WHAT THE TASK ASKS —
The answer should be an exact copy of the lines from the one with "For round 1, let's" through the end of the listing below, with no other lines.

* * * * *

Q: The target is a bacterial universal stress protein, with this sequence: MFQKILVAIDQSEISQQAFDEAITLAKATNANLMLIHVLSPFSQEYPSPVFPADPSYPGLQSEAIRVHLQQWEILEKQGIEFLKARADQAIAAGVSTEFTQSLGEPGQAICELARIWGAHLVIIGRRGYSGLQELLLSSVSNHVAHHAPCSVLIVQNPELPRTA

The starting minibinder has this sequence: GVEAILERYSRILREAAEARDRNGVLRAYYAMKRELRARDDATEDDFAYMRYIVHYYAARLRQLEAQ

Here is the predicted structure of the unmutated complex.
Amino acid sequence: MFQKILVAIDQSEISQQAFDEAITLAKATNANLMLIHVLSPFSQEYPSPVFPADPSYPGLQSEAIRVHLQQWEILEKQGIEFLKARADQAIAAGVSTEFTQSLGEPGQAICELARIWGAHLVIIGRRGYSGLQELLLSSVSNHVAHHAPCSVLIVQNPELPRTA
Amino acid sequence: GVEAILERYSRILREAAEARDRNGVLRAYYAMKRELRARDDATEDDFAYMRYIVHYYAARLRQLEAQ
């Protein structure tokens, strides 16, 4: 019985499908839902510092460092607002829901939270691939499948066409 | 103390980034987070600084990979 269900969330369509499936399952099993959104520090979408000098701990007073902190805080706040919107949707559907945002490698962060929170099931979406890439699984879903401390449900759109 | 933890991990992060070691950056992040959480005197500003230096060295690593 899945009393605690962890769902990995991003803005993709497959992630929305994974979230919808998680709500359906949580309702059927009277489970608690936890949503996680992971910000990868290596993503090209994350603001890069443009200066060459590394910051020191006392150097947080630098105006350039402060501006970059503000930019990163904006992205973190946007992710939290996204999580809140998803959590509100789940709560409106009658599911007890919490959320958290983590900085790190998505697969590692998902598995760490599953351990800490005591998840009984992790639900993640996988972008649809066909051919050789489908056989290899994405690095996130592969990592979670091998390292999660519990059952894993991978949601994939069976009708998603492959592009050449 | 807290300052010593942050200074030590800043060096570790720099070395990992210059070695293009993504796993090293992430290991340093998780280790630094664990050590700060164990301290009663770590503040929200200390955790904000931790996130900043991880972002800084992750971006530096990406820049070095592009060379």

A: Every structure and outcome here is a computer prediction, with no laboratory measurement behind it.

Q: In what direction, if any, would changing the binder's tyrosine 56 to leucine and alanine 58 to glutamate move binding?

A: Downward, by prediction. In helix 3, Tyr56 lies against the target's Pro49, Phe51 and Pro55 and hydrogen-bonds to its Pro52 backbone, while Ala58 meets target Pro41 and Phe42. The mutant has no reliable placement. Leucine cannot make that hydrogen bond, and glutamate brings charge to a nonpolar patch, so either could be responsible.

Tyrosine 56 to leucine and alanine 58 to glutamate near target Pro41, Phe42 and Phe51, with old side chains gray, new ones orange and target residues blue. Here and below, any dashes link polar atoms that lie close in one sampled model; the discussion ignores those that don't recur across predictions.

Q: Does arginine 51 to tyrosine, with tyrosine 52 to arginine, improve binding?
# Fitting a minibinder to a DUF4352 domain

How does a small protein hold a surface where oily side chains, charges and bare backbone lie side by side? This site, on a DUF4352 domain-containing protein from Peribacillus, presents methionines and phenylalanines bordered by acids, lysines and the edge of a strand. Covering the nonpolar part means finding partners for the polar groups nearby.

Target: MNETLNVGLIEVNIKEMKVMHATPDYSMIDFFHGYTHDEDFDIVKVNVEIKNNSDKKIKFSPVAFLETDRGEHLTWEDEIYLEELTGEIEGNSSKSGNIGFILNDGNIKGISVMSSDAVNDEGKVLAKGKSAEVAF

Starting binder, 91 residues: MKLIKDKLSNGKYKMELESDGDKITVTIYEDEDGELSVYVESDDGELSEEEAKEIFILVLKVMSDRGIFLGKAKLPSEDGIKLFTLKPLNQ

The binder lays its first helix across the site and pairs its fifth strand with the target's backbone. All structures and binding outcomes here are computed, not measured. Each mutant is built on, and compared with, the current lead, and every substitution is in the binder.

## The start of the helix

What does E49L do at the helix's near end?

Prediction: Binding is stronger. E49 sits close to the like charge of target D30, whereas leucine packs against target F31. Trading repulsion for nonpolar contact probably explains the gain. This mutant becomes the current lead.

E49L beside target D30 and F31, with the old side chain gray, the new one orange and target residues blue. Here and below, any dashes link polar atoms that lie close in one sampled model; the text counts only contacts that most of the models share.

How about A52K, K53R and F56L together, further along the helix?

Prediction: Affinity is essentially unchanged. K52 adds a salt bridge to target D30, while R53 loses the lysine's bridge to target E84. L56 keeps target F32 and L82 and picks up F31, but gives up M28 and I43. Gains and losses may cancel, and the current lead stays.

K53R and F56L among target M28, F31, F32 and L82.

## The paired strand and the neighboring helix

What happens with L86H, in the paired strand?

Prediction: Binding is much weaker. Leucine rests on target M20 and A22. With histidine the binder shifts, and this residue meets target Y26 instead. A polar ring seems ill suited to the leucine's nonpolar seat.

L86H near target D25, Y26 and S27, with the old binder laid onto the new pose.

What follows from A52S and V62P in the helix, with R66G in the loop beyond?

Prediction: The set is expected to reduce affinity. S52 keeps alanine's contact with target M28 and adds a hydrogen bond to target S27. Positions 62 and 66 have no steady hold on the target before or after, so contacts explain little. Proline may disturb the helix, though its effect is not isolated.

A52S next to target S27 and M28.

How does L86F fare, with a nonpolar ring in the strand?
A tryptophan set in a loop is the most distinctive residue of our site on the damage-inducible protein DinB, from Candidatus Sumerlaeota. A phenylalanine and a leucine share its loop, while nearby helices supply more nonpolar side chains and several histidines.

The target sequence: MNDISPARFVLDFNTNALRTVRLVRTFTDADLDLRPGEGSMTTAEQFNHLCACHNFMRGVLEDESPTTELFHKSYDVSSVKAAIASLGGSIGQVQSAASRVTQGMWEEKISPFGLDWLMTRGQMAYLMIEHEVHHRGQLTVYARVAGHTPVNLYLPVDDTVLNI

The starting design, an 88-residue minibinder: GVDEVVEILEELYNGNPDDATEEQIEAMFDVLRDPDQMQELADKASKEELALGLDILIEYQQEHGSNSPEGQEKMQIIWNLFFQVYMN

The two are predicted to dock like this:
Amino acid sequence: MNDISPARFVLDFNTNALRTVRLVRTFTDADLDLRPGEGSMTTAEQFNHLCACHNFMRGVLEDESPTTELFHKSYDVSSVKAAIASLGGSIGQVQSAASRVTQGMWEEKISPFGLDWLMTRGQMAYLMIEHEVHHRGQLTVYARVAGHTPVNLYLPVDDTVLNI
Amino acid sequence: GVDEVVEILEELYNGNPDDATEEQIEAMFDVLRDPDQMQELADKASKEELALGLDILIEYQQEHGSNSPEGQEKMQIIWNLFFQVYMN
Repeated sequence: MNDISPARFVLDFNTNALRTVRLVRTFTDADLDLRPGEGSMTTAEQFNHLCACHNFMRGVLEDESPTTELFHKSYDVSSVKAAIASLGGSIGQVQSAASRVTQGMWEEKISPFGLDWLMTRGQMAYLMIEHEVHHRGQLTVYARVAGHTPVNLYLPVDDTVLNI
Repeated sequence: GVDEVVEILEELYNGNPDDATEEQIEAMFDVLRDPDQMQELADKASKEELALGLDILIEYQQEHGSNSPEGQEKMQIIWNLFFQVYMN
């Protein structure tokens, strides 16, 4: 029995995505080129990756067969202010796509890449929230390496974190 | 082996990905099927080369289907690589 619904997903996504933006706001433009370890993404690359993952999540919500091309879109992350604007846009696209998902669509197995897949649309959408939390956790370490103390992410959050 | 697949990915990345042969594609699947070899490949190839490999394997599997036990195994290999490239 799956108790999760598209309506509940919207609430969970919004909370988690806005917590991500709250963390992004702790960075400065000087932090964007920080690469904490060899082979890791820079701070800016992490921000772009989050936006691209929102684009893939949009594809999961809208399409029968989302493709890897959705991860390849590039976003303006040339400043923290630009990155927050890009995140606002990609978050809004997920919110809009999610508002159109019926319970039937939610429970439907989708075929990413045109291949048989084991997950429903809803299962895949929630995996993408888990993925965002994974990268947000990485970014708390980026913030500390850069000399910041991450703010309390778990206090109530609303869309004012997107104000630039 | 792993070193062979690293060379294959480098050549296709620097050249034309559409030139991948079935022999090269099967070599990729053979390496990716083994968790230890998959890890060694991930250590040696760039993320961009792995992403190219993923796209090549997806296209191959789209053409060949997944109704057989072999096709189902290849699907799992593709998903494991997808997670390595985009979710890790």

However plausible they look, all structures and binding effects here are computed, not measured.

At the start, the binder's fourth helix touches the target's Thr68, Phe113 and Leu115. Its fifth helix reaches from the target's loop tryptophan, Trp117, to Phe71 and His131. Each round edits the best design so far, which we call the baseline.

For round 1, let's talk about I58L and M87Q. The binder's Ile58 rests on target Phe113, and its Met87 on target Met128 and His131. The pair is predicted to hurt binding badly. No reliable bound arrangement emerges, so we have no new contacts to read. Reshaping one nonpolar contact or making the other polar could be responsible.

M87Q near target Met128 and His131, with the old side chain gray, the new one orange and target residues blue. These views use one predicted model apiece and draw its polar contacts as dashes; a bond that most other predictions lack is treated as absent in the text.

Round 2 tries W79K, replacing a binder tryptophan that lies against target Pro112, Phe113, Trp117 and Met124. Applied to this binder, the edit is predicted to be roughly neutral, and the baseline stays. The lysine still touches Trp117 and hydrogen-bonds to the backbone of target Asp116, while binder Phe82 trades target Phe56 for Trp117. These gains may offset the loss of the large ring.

* * * * *

TASK SOLUTION —
For round 1, let's talk about I58L and M87Q. The binder's Ile58 rests on target Phe113, and its Met87 on target Met128 and His131. The pair is predicted to hurt binding badly. No reliable bound arrangement emerges, so we have no new contacts to read. Reshaping one nonpolar contact or making the other polar could be responsible.

M87Q near target Met128 and His131, with the old side chain gray, the new one orange and target residues blue. These views use one predicted model apiece and draw its polar contacts as dashes; a bond that most other predictions lack is treated as absent in the text.

Round 2 tries W79K, replacing a binder tryptophan that lies against target Pro112, Phe113, Trp117 and Met124. Applied to this binder, the edit is predicted to be roughly neutral, and the baseline stays. The lysine still touches Trp117 and hydrogen-bonds to the backbone of target Asp116, while binder Phe82 trades target Phe56 for Trp117. These gains may offset the loss of the large ring.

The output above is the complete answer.